Und weil selbst ein solches Projekt nicht ohne Inspiration und Vorgänger auskommt, nennen Mia Behrens und Johanne Holm-Jensen das Sozialwohnungs-Projekt von Elemental im chilenischen Quinta Monroy ebenso wie das Mini House-Konzept von Mette Lange oder Peter Fribergs Sommerhaus in Ljunghusen, Schweden (neben anderen). Natürlich könnte man die Liste verlängern, etwa mit Stefan Eberstadts «rucksack house» von 2004. Der Konzeptkünstler entwickelte einen parasitären Bau, der sich in luftiger Höhe an bestehende Häuser andockt und deren Infrastruktur nutzt. Im Grunde hatte Eberstadt bewohnbare Skulpturen gestaltet und Zeichen der Veränderung in unseren Städten gesetzt. Der mit Birkensperrholz verkleideten Stahlrohrkäfig Rucksack House war 2006 sogar auf der Internationalen Architekturbiennale in Venedig zu sehen.

Rucksack House

Fotografie: Stefan Eberstadt

Zwischen amerikanischem Luxus-Trailer-Home und High-Tech-Datscha schweben viele Entwürfe, die in den letzten 15 Jahren das Leben in den vier Wänden auf den Kopf stellen wollten. Doch bis auf Japan, wo Mini-Häuser zum Strassenbild gehören, will sich das Konzept nicht recht durchsetzen, gleich, ob es sich um «Su-Si» des Vorarlbergers Johannes Kaufmann handelt, oder «Cocobello» des Münchner Architekten Peter Haimerl. Bislang jedenfalls bleibt das leichte Sommerhaus ein faszinierender Traum. Und all die Pavillons und temporären Bauten, die von Nomadentum und leichtem Leben reden, bleiben Provisorien auf Zeit, die im Baurecht kaum Platz haben und schon gar nicht in der Planung der Investoren, die nach dem «Markt» bauen.

Was bleibt, ist die Erkenntnis, dass die Zukunft von gestern noch immer etwas grandioser daherkommt als heutige Experimente – schon vor 50 Jahren entwarf der finnische Architekt Matti Suuronen mit seinem «Futuro» so etwas wie die Mutter aller Leichtbauten – ein Ufo, in dem man sich sehr gut eine abgedrehte Party vorstellen kann. Die Party aber ist vorbei. Stattdessen ist die Wohnungsnot – lange Zeit kein Thema in Europa – zurück.
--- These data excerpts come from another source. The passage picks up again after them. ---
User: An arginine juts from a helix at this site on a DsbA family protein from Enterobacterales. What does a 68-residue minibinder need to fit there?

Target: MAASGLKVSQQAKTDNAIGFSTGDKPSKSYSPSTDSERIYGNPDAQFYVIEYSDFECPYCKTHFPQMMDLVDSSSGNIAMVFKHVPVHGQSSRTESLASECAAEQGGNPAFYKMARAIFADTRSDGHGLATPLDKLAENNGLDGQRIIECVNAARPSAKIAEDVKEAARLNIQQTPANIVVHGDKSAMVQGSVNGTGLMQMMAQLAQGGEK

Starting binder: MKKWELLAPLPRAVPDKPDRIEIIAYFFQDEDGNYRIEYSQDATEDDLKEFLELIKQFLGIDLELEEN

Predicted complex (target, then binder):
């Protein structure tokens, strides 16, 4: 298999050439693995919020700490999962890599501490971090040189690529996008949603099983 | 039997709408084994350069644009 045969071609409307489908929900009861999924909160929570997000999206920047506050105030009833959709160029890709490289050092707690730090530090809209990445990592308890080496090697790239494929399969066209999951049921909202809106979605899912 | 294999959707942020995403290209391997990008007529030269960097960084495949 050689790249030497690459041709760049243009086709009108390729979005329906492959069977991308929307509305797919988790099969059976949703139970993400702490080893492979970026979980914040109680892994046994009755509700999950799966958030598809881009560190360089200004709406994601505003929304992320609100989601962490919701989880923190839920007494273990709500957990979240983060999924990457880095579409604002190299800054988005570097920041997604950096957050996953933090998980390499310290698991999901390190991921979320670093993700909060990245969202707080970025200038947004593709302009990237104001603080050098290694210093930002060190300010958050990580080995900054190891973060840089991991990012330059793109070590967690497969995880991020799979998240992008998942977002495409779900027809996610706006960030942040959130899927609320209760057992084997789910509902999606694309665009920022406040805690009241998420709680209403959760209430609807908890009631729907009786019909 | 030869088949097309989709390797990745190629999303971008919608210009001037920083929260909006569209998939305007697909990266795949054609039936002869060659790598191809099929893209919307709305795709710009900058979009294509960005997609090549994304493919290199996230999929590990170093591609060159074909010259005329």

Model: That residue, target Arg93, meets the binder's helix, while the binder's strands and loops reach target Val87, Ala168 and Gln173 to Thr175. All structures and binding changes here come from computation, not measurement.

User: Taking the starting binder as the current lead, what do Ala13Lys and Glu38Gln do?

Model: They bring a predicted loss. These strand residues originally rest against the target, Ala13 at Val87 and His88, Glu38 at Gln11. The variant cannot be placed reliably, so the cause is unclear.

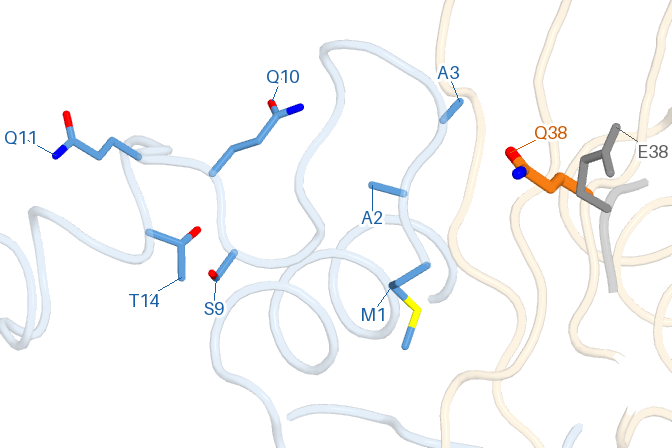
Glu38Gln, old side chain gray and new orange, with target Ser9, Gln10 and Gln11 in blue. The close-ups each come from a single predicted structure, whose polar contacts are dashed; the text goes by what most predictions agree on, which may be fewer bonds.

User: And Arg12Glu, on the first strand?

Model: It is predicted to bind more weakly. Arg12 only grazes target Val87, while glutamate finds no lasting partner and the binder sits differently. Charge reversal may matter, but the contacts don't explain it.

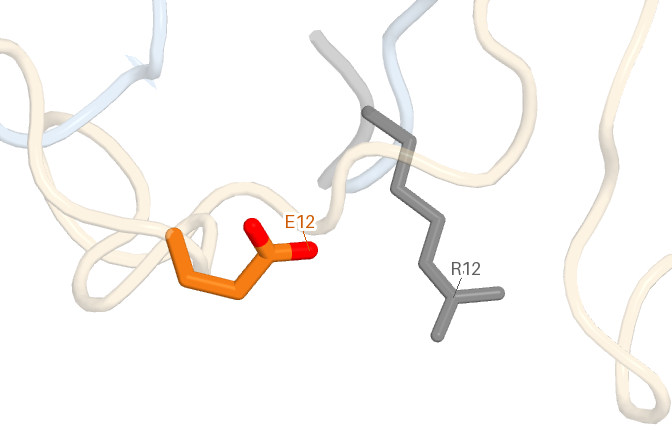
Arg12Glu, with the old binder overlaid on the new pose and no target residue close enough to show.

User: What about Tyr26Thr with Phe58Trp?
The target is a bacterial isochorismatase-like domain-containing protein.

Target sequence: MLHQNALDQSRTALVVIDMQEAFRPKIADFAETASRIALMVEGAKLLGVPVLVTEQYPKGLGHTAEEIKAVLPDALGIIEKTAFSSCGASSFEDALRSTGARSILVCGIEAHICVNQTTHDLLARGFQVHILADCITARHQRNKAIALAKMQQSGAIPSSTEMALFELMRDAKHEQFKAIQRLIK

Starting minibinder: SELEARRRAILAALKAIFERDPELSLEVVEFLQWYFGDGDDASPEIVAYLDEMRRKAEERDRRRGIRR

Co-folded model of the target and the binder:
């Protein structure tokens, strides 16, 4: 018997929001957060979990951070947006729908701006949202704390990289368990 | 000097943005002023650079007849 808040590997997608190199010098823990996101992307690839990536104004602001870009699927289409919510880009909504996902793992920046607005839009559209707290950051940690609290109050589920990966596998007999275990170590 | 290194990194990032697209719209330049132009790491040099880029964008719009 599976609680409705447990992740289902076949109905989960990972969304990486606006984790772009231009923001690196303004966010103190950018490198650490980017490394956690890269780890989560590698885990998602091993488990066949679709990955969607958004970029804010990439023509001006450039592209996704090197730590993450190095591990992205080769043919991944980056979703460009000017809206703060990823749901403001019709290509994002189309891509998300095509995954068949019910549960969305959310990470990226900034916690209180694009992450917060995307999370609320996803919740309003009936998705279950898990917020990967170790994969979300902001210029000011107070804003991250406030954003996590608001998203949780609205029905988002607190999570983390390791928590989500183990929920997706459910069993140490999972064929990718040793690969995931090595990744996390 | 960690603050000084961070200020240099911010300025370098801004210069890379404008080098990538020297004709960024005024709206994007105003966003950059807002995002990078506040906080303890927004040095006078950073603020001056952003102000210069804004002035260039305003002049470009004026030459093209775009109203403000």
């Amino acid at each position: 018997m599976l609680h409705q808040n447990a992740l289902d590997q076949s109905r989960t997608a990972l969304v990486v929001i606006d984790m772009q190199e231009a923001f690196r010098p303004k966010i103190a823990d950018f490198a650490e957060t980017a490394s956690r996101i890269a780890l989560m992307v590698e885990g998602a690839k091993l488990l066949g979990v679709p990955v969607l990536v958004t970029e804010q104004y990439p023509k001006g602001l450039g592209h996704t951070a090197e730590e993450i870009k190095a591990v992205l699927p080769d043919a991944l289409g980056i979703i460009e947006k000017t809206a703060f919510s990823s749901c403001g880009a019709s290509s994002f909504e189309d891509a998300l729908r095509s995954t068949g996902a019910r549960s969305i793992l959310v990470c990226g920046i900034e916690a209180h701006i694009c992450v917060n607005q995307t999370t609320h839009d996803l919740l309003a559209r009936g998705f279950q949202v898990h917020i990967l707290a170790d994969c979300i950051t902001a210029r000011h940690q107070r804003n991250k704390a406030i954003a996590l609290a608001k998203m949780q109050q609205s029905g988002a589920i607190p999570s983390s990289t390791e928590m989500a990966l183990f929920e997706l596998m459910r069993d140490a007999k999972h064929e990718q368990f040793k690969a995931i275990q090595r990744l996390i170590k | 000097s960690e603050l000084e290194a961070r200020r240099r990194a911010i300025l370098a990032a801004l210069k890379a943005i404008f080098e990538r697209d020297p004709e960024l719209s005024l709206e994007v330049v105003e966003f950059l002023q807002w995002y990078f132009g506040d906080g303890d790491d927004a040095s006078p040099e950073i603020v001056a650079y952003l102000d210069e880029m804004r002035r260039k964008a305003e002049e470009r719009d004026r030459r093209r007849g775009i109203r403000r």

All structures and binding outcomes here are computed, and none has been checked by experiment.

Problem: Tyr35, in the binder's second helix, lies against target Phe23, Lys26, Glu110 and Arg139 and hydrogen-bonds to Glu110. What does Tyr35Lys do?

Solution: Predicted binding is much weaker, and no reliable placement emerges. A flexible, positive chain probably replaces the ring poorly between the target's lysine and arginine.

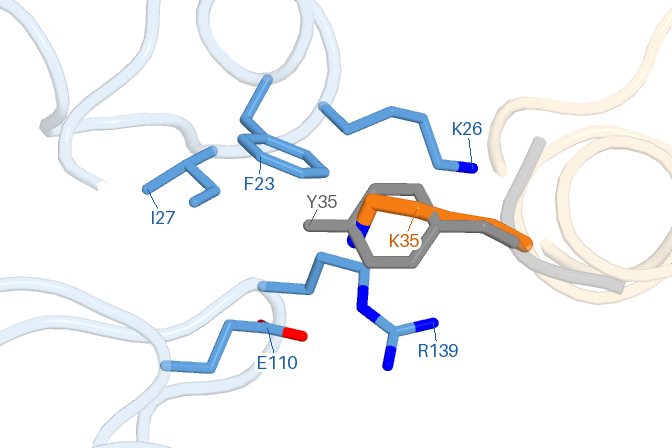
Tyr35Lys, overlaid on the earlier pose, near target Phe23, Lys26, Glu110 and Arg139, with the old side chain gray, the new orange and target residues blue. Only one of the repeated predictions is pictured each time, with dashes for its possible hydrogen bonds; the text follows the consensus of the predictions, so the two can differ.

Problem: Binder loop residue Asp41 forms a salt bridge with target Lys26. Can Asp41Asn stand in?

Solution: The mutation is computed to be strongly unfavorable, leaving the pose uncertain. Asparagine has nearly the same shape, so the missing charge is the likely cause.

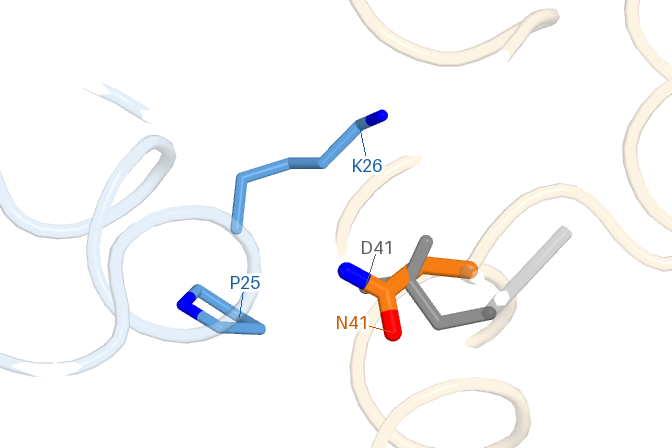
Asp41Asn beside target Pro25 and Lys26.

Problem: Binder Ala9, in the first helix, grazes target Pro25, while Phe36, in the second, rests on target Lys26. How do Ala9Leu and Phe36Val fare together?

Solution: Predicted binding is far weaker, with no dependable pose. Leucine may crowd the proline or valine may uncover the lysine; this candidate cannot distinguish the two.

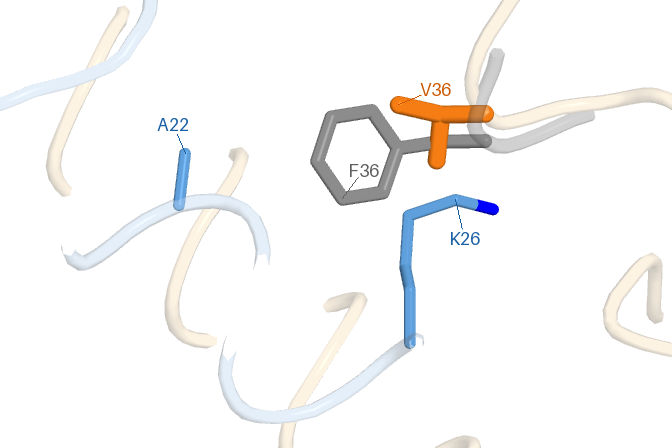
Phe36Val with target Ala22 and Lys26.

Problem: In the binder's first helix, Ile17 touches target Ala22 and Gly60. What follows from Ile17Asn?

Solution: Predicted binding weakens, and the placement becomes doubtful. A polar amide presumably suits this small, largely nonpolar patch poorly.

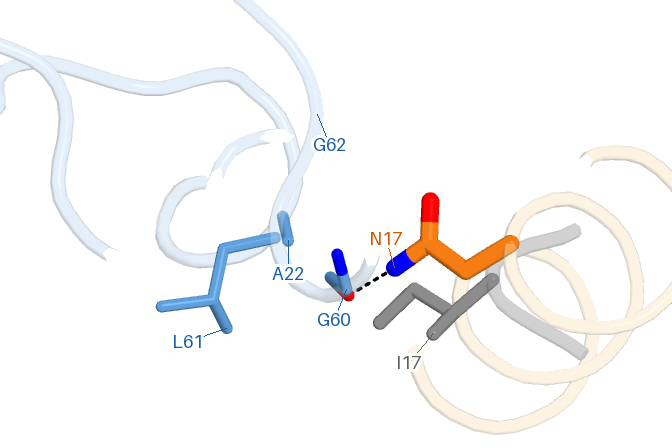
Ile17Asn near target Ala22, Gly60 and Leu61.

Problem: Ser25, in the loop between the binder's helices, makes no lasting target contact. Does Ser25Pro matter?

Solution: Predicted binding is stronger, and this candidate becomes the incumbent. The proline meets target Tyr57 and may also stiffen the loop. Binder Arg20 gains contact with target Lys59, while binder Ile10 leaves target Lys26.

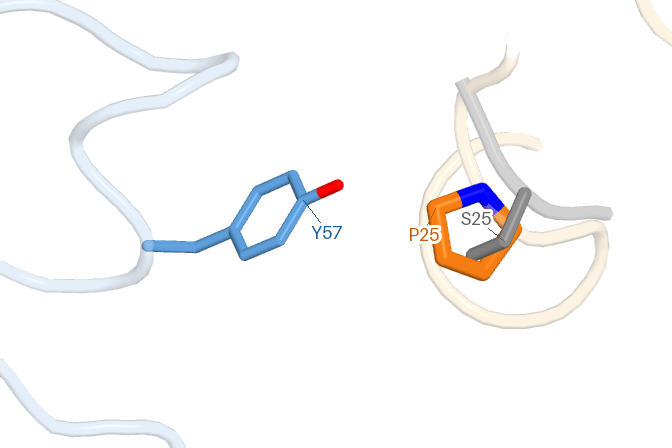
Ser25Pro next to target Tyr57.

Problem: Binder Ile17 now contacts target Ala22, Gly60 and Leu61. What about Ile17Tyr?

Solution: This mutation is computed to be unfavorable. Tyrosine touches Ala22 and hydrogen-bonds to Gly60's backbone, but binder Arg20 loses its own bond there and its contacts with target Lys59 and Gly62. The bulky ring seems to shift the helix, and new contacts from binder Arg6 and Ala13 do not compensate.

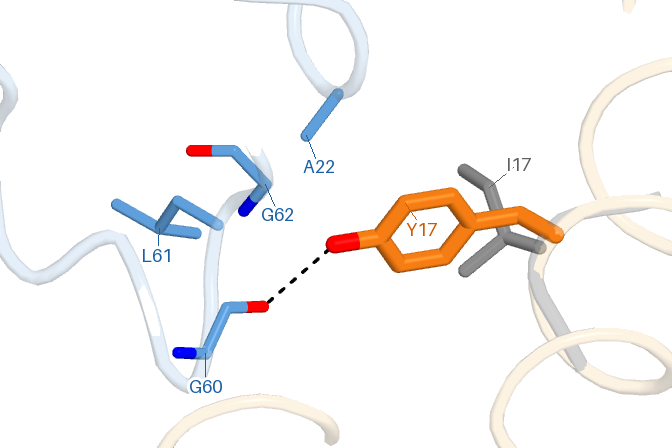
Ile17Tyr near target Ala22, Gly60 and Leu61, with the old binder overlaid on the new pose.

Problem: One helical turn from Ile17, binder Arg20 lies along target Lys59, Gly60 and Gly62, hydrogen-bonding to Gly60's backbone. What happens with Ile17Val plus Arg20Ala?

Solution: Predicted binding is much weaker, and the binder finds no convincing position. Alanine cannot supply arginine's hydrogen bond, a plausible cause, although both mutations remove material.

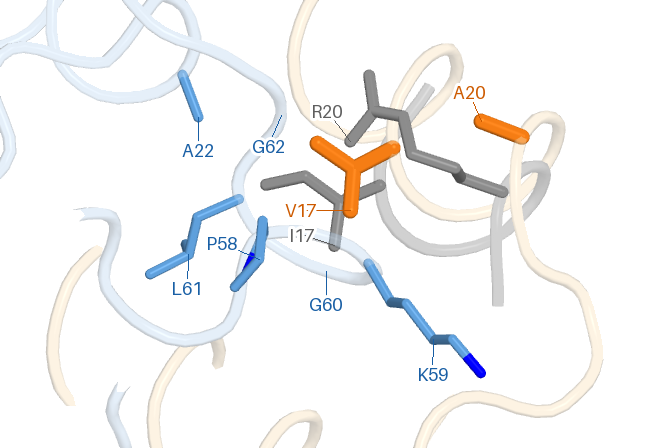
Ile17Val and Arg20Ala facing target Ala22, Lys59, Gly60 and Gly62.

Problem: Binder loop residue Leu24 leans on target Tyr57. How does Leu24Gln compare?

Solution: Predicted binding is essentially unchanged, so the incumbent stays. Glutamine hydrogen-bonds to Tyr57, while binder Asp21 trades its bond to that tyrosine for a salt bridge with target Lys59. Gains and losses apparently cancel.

Und mit ihr die Frage, wie Architekten, Politiker und Planer damit umgehen sollen. «Architektur sollte flexibel, einfach zu bauen und erschwinglich sein, ohne die Qualität zu beeinträchtigen», fordert Mia Behrens und öffnet mit dem Open-Source-Projekt «Building Blocks» tatsächlich ein Fenster in eine Welt, in der jeder seinen Traum vom Wohnen verwirklichen kann, sofern irgendwo eine CNC-Fräse mit Internetanschluss herumsteht. Das ist ein erster Schritt. Wir alle werden einen zweiten, dritten und vierten tun müssen.